[Data in this exercise]
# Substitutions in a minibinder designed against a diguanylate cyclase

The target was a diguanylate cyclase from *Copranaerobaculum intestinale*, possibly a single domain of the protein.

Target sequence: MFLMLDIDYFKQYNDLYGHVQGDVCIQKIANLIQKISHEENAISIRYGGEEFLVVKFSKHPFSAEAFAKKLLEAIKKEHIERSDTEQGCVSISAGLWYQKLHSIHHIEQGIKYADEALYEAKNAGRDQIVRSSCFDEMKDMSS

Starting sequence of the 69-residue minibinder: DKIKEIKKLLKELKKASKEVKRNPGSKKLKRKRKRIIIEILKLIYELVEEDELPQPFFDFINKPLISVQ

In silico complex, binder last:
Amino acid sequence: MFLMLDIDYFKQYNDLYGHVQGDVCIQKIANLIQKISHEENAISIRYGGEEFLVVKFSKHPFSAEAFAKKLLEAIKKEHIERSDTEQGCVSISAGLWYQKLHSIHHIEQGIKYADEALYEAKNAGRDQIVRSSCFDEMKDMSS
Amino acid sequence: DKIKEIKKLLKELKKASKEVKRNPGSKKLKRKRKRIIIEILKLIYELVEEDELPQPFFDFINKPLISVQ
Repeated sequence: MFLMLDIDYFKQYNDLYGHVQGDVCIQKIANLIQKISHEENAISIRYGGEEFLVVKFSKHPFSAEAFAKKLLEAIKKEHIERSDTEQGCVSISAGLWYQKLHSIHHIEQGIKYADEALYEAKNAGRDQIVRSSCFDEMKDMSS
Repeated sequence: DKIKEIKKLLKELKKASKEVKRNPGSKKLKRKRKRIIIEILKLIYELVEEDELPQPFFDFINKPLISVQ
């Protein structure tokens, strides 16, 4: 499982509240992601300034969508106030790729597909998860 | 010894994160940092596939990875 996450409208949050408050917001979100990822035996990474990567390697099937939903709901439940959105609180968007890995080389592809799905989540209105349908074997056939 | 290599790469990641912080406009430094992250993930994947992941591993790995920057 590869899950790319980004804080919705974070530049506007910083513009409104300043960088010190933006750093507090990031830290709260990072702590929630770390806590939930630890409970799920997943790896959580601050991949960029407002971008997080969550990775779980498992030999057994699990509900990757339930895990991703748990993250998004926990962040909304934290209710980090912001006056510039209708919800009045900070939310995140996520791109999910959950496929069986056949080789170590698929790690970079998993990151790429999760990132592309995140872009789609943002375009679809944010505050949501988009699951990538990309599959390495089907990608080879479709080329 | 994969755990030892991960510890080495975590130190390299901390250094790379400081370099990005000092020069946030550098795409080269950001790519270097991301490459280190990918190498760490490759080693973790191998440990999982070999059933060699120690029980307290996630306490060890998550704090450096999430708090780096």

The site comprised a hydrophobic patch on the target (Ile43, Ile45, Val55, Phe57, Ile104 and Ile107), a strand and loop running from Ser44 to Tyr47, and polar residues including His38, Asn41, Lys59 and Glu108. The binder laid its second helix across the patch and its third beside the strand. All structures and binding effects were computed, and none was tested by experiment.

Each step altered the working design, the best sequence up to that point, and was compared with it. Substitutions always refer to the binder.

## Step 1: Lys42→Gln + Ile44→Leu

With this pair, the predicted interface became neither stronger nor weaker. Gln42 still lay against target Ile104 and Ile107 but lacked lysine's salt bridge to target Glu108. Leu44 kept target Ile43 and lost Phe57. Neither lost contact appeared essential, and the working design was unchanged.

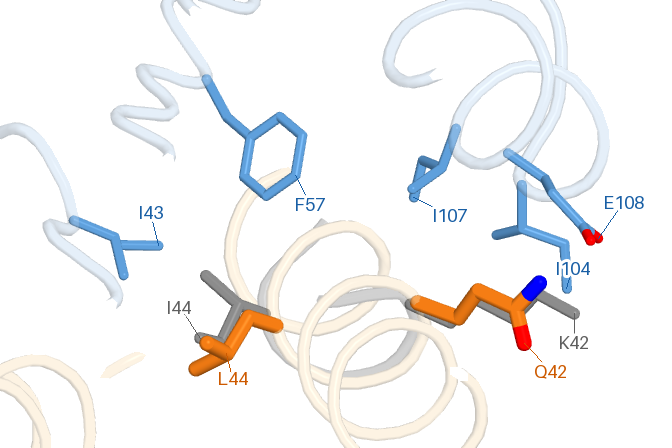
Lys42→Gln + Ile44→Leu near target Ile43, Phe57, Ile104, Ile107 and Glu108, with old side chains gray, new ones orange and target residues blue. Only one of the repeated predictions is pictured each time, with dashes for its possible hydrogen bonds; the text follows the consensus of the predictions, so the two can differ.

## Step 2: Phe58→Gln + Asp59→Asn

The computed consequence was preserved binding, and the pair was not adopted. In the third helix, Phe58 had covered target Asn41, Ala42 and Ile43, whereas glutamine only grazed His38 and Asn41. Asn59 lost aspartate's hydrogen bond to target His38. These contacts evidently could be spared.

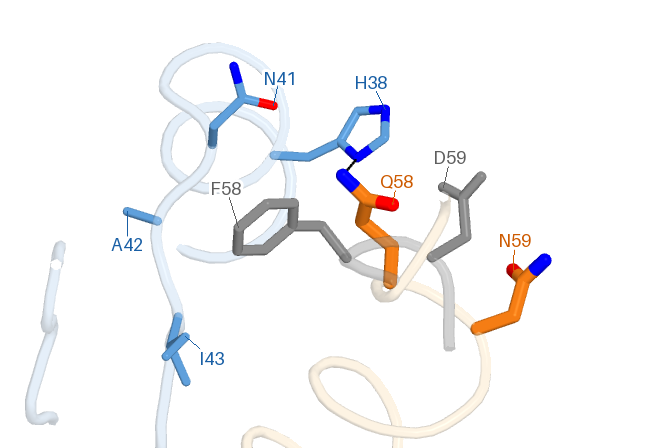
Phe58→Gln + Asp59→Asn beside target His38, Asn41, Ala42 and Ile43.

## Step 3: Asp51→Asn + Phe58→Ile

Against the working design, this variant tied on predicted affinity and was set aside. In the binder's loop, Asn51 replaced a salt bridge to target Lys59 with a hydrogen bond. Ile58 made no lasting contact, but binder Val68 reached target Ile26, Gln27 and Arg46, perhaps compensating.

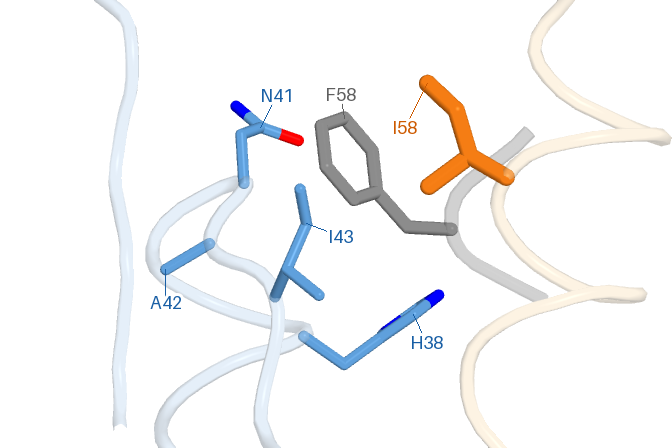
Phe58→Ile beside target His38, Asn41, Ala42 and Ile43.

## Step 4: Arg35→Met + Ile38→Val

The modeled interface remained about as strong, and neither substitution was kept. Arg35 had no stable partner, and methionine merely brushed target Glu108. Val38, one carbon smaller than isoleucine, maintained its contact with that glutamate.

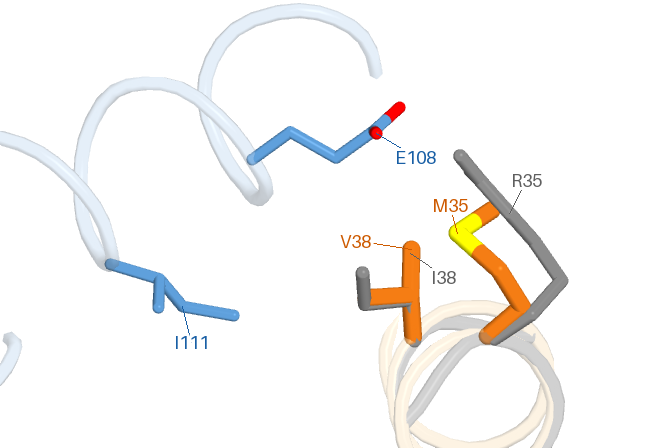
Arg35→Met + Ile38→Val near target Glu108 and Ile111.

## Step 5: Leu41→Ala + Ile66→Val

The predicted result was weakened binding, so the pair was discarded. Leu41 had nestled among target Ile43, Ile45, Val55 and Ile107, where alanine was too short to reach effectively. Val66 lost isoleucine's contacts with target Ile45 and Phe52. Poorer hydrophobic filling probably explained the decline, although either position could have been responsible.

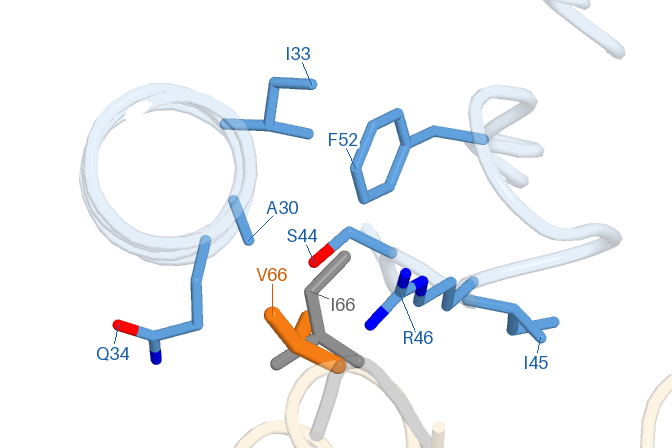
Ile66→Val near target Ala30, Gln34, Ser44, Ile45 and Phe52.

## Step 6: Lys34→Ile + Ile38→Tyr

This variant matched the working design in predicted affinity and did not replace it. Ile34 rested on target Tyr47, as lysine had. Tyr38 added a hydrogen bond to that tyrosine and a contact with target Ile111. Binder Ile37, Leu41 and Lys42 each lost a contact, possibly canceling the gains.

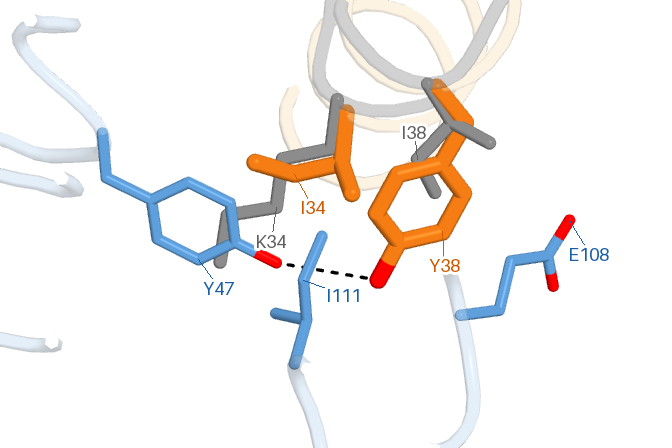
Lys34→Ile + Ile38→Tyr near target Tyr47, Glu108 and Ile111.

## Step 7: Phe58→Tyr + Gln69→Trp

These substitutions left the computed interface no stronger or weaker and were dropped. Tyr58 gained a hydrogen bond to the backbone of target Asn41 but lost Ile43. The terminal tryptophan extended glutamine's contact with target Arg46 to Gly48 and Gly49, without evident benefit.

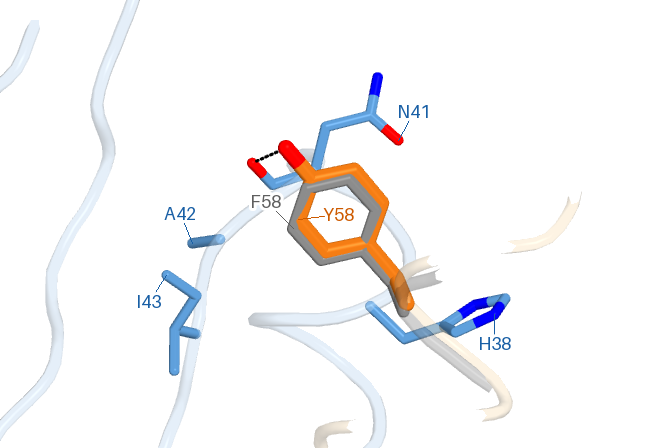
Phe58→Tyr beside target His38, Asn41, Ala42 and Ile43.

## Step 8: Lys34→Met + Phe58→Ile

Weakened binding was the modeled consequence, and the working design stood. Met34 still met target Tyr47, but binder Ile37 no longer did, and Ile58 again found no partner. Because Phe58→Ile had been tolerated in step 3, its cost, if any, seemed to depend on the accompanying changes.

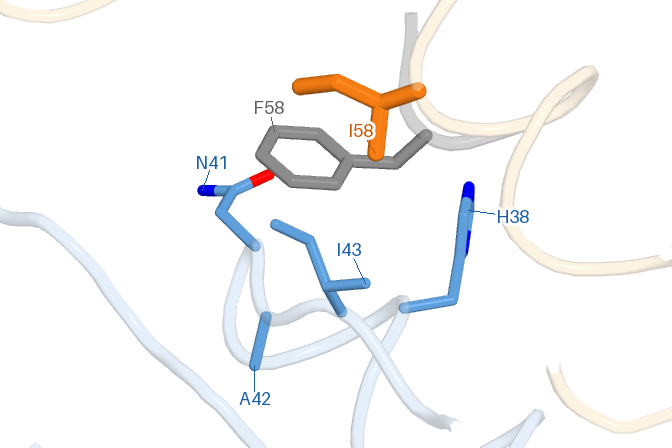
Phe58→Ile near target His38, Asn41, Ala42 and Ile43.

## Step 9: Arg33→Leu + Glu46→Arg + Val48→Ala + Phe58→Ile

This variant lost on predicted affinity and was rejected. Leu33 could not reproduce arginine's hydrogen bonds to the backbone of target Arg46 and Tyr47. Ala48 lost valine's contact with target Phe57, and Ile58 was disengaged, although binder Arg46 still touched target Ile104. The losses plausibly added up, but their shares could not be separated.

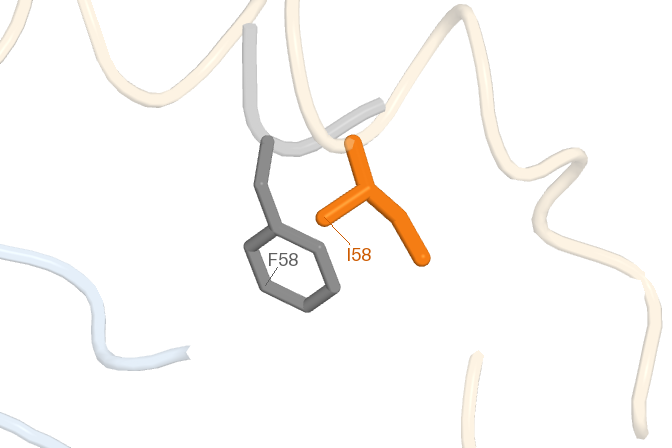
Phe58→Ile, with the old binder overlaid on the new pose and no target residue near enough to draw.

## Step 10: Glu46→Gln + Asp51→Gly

[Task to complete]
Go through the records above and copy each line where "contacts" is found.

[Result of the task]
The computed consequence was preserved binding, and the pair was not adopted. In the third helix, Phe58 had covered target Asn41, Ala42 and Ile43, whereas glutamine only grazed His38 and Asn41. Asn59 lost aspartate's hydrogen bond to target His38. These contacts evidently could be spared.
The predicted result was weakened binding, so the pair was discarded. Leu41 had nestled among target Ile43, Ile45, Val55 and Ile107, where alanine was too short to reach effectively. Val66 lost isoleucine's contacts with target Ile45 and Phe52. Poorer hydrophobic filling probably explained the decline, although either position could have been responsible.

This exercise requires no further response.